I am attempting to implement unittests (while learning about them) for a Tkinter application that I wrote. For that purpose I have managed to create a very minimalistic unittest around the basic structure of my application as shown below (passing it a Tkinter instance as master
):
classTest.py
#! /usr/bin/env python
from Tkinter import *
class App():
def __init__(self,master):
self.text = "foo"
self.printy()
def printy(self):
print self.text
return "test"
# Call the main app
if __name__ == "__main__":
root = Tk()
app = App(root)
root.mainloop()
test.py
#! /usr/bin/env python
from Tkinter import *
import unittest
import classTest
class testTest(unittest.TestCase):
def test(self):
a = classTest.App(Tk())
self.assertEqual(a.printy(),"test")
if __name__ == "__main__":
unittest.main()
This test returns that it ran succesful, although it does print foo
twice. However, when I then attempt to run the same concept on my whole application it crashes on the __init__
of my class.
unitTest.py
#! /usr/bin/env python
import unittest
from Tkinter import *
import MassyTools
class readTest(unittest.TestCase):
def test(self):
a = MassyTools.App(Tk())
self.assertEqual(a.readData("./tests/calibrated_IBD cohort sample H6-run 1_0_E24_1.xy")[0][0],1299.11)
if __name__ == "__main__":
unittest.main()
Running this test crashes it on the fact that root is not defined (see below error).
I have been fiddling around with mocking as per this blogpost but I don't really grasp the concept yet.
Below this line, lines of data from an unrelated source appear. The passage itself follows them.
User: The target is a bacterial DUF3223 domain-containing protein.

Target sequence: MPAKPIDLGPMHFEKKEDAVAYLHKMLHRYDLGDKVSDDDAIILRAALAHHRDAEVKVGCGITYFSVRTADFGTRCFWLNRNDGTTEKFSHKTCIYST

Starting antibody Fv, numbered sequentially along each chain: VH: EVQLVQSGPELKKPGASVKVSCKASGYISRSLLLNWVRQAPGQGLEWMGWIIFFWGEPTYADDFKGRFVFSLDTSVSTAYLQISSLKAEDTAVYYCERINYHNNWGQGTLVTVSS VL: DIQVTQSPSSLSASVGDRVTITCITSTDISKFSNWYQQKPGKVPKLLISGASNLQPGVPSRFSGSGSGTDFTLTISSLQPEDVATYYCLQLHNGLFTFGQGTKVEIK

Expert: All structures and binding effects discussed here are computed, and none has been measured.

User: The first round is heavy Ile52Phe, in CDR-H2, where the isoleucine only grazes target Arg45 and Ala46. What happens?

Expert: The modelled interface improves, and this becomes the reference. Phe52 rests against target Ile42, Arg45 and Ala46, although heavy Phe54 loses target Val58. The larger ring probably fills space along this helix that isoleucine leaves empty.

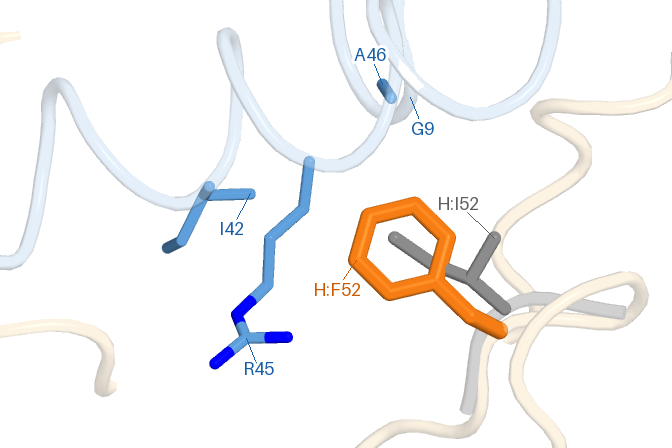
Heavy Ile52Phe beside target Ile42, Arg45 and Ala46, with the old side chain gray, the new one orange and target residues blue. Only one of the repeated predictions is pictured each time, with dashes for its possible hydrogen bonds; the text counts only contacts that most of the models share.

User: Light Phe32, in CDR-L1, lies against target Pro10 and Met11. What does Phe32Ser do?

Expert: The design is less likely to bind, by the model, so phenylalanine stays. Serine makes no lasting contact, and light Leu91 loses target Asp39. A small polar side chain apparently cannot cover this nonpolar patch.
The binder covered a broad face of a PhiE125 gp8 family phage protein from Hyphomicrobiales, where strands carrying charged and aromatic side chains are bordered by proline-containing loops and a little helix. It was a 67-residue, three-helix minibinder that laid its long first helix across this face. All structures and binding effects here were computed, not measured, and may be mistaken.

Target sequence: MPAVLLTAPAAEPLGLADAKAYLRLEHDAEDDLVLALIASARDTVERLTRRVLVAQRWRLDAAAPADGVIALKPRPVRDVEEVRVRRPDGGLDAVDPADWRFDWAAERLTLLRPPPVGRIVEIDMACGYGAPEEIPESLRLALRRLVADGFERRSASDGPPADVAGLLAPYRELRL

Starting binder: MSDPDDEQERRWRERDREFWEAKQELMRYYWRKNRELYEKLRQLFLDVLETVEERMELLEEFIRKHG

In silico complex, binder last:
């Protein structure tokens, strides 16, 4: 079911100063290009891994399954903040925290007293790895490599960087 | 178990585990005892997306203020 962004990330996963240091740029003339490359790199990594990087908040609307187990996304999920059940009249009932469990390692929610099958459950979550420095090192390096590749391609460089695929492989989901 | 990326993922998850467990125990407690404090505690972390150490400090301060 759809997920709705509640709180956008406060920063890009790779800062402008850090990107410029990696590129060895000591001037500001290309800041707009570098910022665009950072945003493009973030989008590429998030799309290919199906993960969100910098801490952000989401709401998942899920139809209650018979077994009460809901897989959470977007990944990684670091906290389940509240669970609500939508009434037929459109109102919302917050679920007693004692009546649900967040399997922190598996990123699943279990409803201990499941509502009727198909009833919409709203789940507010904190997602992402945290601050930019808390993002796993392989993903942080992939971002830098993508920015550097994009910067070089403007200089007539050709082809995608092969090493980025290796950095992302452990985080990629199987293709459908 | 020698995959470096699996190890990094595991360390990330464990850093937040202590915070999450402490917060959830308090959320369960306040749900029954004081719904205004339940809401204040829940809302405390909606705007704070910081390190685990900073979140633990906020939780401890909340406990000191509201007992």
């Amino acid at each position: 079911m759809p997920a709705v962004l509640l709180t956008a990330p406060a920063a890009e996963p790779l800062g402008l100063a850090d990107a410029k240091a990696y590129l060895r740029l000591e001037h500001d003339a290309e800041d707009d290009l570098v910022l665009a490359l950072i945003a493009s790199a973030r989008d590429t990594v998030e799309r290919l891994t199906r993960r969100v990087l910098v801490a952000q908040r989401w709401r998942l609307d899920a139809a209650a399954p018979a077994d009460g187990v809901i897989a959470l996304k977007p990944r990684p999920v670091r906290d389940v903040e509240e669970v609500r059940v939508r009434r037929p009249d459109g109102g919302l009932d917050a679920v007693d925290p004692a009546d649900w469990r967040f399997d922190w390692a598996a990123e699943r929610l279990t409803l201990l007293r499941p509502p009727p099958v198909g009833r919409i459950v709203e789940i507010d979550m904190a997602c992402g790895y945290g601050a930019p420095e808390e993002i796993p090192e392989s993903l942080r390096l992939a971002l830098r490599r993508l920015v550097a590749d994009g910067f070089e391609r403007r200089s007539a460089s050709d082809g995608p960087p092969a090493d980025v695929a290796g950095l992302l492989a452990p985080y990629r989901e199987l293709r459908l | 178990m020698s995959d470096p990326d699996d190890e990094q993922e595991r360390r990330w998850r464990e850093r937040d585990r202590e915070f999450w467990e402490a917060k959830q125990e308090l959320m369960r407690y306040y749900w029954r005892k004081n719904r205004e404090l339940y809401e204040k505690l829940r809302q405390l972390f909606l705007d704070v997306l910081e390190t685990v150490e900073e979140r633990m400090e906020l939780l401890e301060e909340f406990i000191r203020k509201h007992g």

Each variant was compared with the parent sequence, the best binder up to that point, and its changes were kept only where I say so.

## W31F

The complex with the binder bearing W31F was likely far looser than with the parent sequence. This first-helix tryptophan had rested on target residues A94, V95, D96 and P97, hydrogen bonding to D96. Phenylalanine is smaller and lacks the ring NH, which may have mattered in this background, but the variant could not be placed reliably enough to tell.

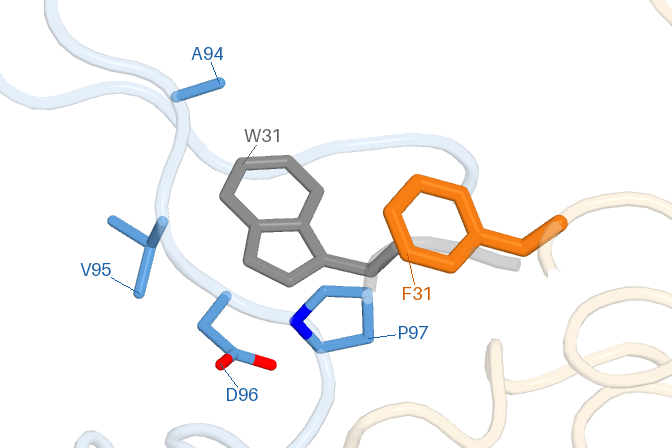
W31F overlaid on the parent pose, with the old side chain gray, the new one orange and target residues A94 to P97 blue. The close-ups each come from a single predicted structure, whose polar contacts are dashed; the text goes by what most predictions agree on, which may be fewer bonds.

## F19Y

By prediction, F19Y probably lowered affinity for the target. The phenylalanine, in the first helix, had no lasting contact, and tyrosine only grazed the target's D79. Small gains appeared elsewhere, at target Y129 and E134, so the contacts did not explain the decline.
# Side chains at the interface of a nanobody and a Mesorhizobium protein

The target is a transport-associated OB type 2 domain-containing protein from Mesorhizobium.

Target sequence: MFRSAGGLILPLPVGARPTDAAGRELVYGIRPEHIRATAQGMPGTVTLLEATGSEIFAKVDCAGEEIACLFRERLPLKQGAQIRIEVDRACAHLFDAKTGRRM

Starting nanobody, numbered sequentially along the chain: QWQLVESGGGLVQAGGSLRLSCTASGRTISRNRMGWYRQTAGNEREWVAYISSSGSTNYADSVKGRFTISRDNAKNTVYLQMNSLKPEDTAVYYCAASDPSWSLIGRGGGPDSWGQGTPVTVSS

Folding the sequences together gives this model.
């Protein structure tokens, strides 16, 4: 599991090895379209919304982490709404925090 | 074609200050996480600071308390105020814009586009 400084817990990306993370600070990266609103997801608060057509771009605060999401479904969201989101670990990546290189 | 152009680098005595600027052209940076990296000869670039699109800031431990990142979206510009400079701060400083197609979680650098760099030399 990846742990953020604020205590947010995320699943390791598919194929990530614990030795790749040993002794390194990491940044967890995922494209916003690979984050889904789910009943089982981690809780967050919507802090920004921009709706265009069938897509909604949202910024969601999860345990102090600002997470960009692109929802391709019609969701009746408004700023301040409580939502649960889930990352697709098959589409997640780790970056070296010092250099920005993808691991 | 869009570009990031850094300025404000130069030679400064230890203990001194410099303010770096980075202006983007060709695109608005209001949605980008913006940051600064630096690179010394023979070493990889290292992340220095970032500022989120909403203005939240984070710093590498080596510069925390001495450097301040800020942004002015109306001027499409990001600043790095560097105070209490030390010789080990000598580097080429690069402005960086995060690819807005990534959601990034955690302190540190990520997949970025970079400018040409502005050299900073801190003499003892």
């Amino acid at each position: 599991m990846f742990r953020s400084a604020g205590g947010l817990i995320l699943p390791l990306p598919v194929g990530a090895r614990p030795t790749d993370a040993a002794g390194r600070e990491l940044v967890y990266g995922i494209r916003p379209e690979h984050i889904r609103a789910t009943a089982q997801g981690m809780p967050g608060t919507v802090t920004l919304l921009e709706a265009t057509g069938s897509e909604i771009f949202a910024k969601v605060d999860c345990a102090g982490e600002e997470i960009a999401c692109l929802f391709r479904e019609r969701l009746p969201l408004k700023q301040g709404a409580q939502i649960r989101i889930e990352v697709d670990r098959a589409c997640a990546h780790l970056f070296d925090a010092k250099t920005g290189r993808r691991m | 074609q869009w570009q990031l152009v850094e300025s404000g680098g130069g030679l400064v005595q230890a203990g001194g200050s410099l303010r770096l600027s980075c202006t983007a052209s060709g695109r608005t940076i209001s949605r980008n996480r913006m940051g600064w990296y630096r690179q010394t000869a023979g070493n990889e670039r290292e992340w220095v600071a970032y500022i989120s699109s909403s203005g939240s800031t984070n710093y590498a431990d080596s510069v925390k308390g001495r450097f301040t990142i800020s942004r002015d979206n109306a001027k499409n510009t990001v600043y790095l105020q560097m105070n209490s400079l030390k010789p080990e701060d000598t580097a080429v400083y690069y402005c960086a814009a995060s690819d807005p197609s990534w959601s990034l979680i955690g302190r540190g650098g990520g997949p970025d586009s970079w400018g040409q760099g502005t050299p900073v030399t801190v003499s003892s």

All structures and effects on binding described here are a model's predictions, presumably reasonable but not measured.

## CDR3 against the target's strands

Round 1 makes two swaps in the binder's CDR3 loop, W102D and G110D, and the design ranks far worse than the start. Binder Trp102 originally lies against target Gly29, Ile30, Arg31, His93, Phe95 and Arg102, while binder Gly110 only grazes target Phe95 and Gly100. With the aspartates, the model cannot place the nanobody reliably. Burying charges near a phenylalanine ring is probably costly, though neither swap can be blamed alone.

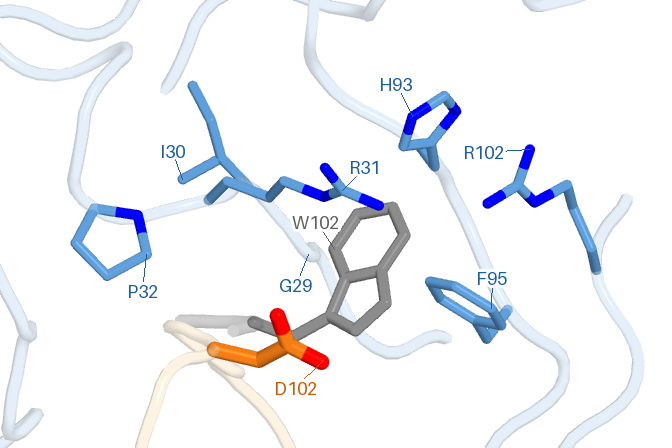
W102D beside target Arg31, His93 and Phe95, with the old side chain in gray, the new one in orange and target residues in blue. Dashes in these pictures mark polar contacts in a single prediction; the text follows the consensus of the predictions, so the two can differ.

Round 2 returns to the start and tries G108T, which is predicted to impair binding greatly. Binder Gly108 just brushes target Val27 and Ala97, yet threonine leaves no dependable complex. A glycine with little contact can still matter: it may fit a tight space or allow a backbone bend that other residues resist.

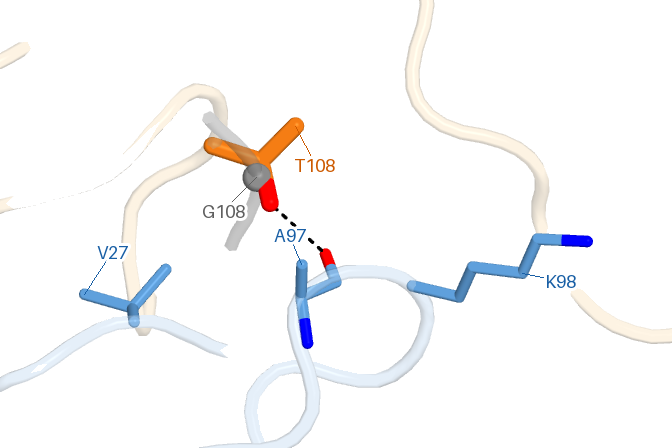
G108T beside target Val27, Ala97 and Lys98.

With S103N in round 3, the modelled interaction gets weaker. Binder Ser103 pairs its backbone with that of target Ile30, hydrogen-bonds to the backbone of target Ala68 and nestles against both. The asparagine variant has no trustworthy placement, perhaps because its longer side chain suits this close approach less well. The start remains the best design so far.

Below is a subset of the MassyTools.py file including the offending self.toolbar
line:
class App():
def __init__(self, master):
# The Canvas
self.canvas = FigureCanvasTkAgg(self.fig, master=master)
self.toolbar = NavigationToolbar2TkAgg(self.canvas, root)
self.canvas.get_tk_widget().pack(fill=BOTH, expand=YES)
self.canvas.draw()
Therefore, the question is if I should instantiate it differently in the unittest, modify the application to have a fake root if called in this way or something else entirely.